━━━ DATASET CONTENT ━━━

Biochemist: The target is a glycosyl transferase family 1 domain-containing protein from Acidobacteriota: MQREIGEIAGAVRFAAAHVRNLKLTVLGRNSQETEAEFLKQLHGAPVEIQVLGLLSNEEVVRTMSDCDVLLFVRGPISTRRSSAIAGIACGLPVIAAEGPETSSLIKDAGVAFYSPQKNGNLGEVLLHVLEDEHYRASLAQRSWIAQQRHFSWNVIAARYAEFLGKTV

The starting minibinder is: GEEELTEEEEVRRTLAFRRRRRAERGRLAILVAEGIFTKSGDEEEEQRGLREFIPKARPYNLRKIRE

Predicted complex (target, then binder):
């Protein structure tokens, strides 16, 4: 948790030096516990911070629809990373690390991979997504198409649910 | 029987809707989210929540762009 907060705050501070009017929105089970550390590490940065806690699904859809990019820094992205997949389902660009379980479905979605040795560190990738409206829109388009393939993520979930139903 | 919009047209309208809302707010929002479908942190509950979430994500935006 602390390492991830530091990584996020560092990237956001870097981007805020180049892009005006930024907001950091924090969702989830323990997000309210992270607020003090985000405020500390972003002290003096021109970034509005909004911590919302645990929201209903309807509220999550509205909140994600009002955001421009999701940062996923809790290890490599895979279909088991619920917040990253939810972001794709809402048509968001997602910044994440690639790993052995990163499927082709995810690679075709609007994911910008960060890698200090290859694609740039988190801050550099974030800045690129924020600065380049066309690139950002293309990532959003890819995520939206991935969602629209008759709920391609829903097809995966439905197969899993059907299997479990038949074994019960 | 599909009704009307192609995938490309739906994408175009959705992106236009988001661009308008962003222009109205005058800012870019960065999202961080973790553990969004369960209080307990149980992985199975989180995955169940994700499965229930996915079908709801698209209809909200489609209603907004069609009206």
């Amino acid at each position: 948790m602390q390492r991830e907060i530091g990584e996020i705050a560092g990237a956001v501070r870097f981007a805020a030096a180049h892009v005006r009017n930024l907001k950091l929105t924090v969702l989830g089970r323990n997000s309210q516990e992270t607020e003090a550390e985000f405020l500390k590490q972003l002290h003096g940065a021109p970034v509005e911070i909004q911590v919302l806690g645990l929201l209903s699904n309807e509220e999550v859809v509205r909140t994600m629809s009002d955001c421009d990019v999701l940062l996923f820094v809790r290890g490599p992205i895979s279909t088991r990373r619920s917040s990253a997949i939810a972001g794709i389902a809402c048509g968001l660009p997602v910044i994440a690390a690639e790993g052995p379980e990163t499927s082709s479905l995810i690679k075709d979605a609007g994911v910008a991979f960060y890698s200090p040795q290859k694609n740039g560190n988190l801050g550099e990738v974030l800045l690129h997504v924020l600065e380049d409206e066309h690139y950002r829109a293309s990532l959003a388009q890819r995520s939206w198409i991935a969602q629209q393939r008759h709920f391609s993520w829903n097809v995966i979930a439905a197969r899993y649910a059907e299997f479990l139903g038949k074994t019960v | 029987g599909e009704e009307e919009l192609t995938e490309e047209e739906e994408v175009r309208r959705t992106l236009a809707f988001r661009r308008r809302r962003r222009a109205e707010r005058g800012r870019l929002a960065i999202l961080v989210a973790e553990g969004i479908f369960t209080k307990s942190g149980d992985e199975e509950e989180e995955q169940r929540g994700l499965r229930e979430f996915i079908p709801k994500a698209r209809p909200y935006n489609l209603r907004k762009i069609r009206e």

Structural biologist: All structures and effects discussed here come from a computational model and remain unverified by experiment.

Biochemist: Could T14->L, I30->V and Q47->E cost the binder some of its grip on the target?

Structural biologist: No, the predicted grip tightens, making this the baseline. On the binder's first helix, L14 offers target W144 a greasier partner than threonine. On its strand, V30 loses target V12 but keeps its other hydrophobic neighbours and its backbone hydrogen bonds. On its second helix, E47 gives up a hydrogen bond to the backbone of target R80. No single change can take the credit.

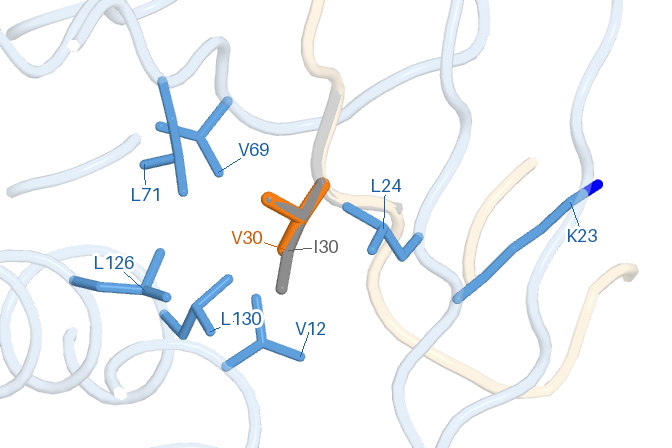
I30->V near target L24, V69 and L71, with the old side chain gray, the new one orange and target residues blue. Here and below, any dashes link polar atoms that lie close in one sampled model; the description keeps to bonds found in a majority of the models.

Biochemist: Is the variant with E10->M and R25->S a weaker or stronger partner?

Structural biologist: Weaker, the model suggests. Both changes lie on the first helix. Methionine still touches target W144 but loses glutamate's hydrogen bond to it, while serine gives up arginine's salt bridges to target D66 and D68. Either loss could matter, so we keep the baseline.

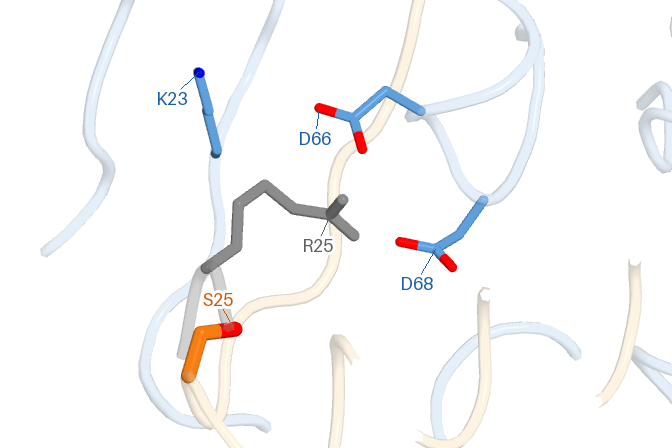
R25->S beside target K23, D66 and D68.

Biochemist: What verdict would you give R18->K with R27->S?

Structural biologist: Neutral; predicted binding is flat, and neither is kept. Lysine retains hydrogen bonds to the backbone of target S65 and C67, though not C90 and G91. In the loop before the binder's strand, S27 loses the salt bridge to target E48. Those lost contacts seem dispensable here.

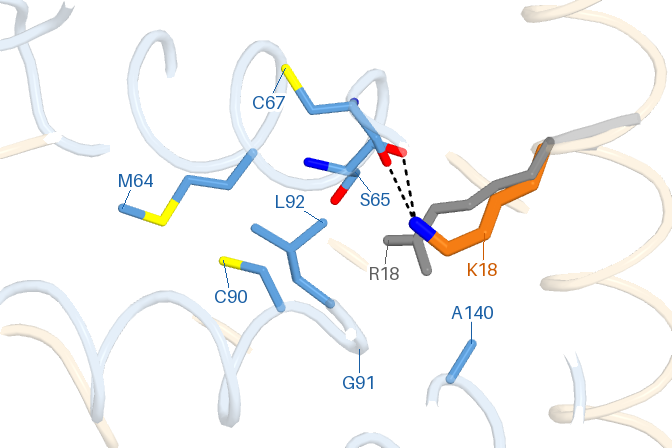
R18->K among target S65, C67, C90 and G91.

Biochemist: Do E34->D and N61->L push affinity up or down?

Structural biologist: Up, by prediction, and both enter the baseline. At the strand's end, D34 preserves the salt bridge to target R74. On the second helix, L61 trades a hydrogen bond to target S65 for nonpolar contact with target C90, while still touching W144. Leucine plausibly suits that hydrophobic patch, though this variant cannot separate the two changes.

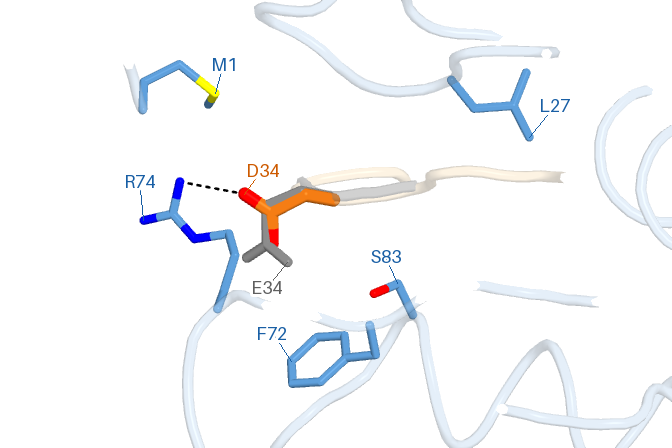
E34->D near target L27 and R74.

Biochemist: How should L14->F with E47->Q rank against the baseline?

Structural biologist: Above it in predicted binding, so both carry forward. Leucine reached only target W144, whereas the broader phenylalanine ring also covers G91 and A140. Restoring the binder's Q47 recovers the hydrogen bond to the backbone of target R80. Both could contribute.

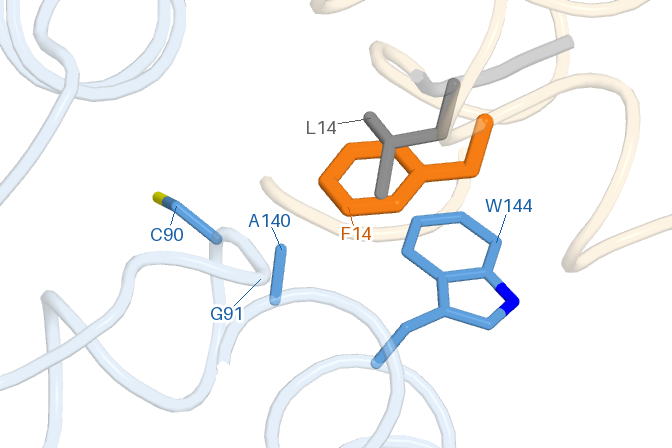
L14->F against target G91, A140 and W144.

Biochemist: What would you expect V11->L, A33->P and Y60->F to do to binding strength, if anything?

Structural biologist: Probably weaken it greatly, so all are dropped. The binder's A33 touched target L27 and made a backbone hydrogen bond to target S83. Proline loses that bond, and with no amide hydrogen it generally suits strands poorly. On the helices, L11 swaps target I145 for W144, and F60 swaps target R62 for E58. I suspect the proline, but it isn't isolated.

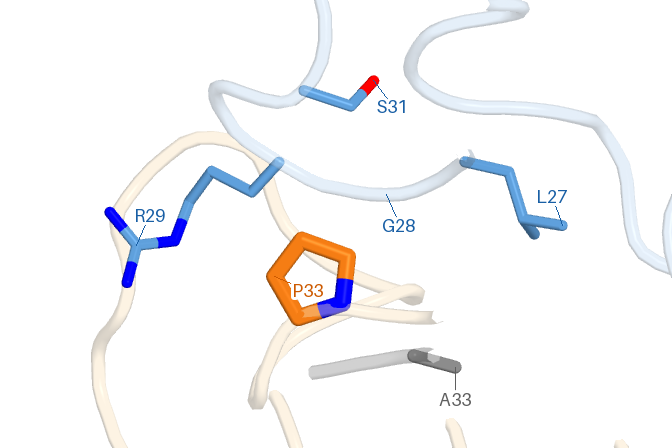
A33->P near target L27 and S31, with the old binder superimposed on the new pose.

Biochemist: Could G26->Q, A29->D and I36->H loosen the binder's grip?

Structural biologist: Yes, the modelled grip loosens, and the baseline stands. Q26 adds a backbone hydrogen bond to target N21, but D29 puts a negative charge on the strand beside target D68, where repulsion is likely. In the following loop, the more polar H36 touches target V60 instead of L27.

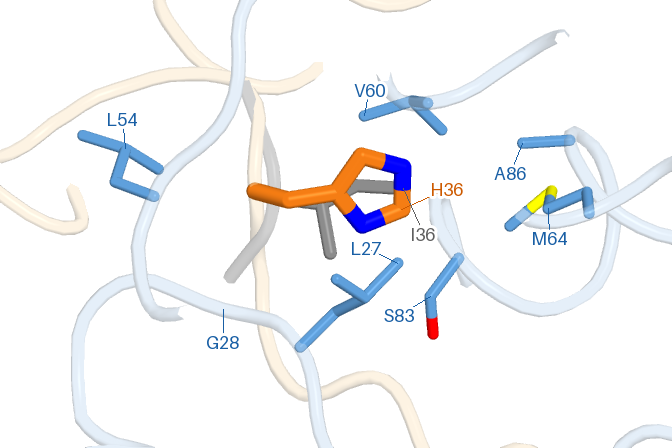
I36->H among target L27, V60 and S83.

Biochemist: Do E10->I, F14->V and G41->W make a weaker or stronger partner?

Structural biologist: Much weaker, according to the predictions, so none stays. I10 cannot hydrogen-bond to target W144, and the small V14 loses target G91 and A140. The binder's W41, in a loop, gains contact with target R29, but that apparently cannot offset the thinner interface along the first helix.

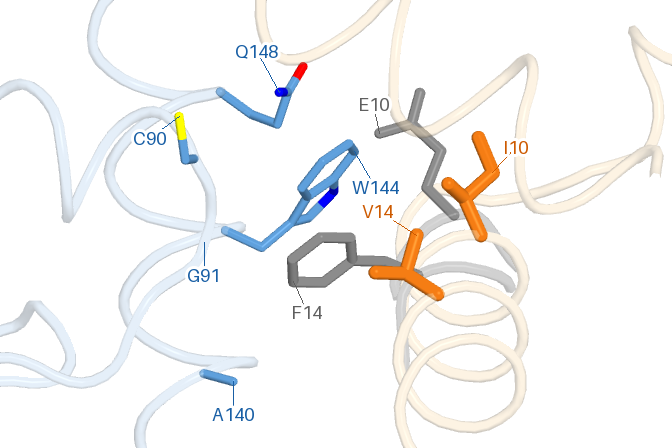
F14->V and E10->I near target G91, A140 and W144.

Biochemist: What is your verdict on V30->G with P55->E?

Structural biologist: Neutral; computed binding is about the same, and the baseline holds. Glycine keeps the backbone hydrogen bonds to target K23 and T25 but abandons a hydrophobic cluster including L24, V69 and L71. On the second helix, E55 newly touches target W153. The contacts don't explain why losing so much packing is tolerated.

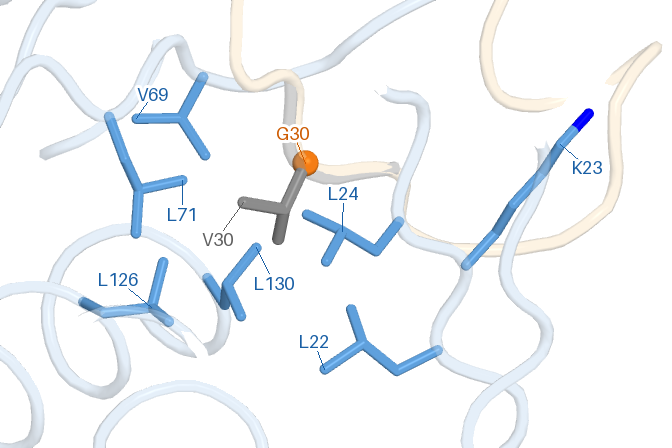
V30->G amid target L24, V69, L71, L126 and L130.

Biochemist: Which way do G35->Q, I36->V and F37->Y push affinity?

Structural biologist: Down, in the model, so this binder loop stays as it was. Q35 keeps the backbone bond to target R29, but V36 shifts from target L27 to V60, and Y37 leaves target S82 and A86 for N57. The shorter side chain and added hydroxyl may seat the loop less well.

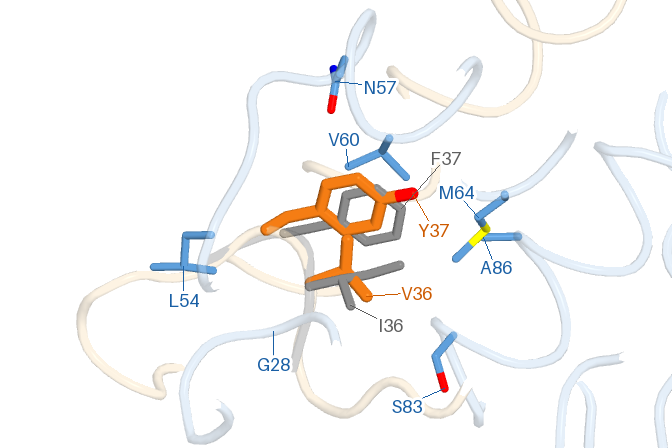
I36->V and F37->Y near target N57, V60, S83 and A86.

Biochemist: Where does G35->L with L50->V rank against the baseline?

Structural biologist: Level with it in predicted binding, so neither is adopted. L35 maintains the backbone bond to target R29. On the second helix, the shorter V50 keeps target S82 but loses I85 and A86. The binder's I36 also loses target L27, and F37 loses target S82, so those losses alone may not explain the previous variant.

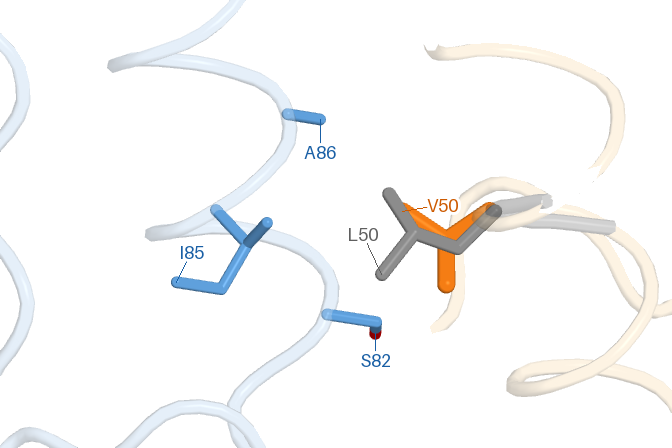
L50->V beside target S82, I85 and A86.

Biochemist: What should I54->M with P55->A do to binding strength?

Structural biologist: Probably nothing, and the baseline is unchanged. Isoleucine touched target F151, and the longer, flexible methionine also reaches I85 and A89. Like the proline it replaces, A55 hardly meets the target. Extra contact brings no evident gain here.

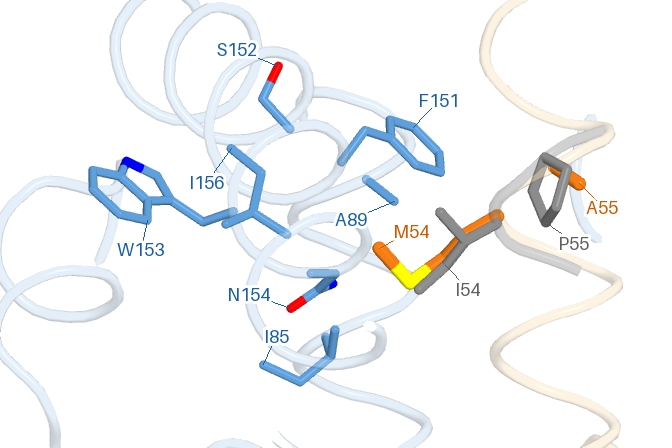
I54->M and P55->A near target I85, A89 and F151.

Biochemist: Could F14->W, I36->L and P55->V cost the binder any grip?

━━━

Could you repeat exactly the lines above from the line with "Biochemist: What would" up to and including the line with "Structural biologist: Probably weaken", and only those?

EXERCISE RESPONSE:
Biochemist: What would you expect V11->L, A33->P and Y60->F to do to binding strength, if anything?

Structural biologist: Probably weaken it greatly, so all are dropped. The binder's A33 touched target L27 and made a backbone hydrogen bond to target S83. Proline loses that bond, and with no amide hydrogen it generally suits strands poorly. On the helices, L11 swaps target I145 for W144, and F60 swaps target R62 for E58. I suspect the proline, but it isn't isolated.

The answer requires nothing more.